Costa Rica's Culture Minister, Manuel Obregon, said that its state regulatory agency, the National Insurance Institute, will pay for the packing and transportation costs of the first shipment, estimated at $59,000. Rosoff said that shipment may go out as early as next month.
"They will not initially exhibit them," Rosoff said of the Costa Rican museum. "They will go into storage so they can determine what they want to do with the collection."
The Brooklyn Museum had approached the Costa Rican museum about the collection several years ago, but did not get a response, possibly because "they may have had other financial considerations," said Rosoff. It then queried several American museums, none of which expressed interest. Last year, the museum again reached out to the National Museum of Costa Rica, and this time the offer was accepted.
Keith was a native of Brooklyn who traveled to Costa Rica in 1871 to help build a railroad from Costa Rica's capital of San Jose to the Atlantic coast. While there, he became a big grower and exporter of bananas, establishing the United Fruit Company.

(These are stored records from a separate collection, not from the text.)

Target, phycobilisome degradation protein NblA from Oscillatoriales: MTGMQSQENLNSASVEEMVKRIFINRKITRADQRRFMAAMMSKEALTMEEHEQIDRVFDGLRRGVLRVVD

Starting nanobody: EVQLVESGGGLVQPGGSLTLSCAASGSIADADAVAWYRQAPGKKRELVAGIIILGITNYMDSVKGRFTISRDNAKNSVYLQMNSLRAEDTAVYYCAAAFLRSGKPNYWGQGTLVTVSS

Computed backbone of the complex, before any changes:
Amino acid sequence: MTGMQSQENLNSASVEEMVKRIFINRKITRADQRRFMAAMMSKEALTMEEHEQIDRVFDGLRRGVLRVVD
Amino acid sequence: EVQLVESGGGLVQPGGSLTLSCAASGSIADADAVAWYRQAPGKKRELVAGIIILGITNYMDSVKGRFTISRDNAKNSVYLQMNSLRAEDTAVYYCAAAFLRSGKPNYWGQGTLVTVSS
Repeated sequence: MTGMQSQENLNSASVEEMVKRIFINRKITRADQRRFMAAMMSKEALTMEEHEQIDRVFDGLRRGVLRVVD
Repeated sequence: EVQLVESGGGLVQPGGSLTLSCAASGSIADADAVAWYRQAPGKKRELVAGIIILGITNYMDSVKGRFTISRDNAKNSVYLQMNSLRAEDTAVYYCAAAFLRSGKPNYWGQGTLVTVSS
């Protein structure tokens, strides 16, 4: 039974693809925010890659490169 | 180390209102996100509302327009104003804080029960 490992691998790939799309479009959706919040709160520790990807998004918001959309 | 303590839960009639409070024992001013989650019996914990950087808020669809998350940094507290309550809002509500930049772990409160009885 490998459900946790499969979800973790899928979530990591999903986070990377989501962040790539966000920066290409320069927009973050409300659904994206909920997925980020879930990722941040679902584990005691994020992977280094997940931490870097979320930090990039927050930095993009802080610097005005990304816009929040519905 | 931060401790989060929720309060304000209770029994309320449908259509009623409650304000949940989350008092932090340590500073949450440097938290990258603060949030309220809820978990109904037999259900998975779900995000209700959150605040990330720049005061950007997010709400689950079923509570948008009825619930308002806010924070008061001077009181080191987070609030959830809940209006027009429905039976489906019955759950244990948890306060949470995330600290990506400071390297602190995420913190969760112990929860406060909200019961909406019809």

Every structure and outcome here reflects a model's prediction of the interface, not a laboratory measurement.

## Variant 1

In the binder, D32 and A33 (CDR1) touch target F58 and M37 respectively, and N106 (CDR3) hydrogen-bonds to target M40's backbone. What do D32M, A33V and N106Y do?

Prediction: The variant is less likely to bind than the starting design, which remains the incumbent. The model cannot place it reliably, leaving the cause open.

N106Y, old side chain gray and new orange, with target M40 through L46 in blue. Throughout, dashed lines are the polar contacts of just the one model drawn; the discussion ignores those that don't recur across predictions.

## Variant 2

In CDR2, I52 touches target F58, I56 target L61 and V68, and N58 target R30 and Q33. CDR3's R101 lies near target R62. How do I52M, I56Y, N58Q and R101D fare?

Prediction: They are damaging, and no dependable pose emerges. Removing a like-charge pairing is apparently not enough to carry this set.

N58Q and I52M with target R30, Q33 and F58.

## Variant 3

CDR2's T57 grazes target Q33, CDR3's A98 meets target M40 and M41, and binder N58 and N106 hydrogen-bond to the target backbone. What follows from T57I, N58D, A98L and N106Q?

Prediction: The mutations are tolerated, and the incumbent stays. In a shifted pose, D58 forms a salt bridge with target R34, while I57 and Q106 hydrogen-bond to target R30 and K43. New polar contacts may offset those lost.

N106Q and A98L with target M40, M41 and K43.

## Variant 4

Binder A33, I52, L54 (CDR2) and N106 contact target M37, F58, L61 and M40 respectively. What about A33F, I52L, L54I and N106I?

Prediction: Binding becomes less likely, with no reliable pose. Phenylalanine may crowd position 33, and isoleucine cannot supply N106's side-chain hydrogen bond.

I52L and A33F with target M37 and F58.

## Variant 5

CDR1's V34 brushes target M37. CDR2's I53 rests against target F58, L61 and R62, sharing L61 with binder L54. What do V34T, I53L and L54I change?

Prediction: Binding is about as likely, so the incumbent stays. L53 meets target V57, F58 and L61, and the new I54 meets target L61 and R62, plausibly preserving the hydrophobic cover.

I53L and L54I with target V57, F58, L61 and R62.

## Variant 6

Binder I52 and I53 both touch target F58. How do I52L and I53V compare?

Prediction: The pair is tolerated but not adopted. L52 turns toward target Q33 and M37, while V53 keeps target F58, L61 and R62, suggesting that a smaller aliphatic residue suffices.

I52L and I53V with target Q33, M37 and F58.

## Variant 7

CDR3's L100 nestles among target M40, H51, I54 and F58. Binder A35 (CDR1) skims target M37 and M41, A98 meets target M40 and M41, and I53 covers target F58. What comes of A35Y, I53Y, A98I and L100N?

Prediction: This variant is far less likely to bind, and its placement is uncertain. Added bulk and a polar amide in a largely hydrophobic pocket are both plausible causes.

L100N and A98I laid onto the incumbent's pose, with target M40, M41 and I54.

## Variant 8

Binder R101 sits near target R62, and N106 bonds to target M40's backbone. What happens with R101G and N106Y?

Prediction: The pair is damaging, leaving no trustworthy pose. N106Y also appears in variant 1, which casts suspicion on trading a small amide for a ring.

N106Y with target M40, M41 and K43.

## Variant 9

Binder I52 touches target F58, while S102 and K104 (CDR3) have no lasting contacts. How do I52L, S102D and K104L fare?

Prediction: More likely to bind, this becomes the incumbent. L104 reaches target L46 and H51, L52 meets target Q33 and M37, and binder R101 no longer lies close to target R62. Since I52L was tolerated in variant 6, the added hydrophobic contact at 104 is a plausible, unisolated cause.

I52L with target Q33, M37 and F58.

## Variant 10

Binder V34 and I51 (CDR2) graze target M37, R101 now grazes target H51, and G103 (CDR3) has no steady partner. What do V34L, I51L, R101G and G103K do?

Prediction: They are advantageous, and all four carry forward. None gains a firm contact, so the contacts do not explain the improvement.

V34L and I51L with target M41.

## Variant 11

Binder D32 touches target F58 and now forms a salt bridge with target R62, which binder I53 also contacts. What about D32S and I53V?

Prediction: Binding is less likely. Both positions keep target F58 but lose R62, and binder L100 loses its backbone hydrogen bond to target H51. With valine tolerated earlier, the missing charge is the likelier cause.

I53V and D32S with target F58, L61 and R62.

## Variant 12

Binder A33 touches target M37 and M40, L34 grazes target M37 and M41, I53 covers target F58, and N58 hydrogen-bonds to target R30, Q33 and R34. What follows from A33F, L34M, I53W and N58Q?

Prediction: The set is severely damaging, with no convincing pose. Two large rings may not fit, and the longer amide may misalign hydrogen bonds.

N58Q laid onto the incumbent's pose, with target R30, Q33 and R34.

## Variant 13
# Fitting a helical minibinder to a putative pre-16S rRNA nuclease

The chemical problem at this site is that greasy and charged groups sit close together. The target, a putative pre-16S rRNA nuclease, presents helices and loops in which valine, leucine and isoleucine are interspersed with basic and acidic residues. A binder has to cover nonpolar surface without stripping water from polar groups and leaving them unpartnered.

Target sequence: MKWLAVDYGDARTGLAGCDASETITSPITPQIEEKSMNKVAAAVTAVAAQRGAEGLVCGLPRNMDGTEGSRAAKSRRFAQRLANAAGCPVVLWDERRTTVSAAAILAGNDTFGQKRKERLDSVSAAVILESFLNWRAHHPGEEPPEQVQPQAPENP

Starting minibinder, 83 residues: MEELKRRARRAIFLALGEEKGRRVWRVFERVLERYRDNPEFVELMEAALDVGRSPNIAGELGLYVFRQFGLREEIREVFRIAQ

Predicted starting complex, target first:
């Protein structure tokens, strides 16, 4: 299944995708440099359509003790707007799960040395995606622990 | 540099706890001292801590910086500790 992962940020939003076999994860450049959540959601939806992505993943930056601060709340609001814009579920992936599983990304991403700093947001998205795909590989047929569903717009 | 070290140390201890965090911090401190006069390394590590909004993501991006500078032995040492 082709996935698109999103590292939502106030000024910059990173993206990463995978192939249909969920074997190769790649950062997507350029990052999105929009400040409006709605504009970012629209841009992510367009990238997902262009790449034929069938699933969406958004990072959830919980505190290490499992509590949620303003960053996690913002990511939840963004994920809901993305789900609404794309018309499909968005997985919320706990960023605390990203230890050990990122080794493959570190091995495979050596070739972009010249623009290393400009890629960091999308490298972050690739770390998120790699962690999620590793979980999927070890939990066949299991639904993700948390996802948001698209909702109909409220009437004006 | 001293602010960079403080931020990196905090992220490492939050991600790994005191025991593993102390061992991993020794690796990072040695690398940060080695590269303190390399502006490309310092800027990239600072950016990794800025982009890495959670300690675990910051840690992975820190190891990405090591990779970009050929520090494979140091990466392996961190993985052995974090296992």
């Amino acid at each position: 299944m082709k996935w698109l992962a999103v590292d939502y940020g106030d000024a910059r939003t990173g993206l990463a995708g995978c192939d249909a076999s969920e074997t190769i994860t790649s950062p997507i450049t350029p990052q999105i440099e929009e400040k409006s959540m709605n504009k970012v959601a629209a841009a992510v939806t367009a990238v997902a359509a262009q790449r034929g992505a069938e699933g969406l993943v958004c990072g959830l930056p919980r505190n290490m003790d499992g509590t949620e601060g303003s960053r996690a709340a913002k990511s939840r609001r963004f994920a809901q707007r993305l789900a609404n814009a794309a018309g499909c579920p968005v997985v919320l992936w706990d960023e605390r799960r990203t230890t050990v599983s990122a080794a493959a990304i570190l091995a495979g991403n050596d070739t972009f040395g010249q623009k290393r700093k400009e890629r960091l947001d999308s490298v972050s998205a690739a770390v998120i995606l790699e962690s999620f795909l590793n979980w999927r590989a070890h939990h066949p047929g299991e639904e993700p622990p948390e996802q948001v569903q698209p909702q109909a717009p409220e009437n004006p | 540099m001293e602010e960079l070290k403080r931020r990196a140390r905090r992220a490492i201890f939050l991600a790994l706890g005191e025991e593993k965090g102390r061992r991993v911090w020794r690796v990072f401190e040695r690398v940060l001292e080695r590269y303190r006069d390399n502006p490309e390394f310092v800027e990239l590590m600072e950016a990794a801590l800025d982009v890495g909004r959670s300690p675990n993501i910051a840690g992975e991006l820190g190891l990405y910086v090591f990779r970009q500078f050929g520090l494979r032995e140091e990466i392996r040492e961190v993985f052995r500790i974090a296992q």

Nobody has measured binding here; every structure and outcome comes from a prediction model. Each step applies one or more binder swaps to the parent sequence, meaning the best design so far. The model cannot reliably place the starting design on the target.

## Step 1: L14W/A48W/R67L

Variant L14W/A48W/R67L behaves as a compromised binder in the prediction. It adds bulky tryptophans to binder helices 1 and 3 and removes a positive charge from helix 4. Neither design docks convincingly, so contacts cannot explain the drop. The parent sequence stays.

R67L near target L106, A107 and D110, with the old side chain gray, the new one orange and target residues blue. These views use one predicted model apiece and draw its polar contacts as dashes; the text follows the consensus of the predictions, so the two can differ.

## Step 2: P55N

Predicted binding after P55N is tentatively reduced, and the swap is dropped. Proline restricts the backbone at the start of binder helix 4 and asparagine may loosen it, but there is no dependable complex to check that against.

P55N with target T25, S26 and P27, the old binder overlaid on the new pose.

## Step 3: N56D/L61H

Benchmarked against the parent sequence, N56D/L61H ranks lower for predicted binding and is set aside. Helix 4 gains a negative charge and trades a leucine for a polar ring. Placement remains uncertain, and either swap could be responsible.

The Brooklyn Museum has never exhibited the Keith works, which Rosoff said are more appropriate for a museum that focuses on archaeology and anthropology.
The museum, one of the largest art institutions in the country, is in the process of surveying its entire collection of some 1 million objects spanning from ancient Egyptian masterpieces to contemporary art. Many go back to its founding in 1897 when it acquired a huge inventory of material that may no longer fit its mission as an art museum, said Rosoff.
In 2009, it transferred more than 23,000 of its late 19th to mid-20th century costumes to the Costume Institute of Metropolitan Museum of Art.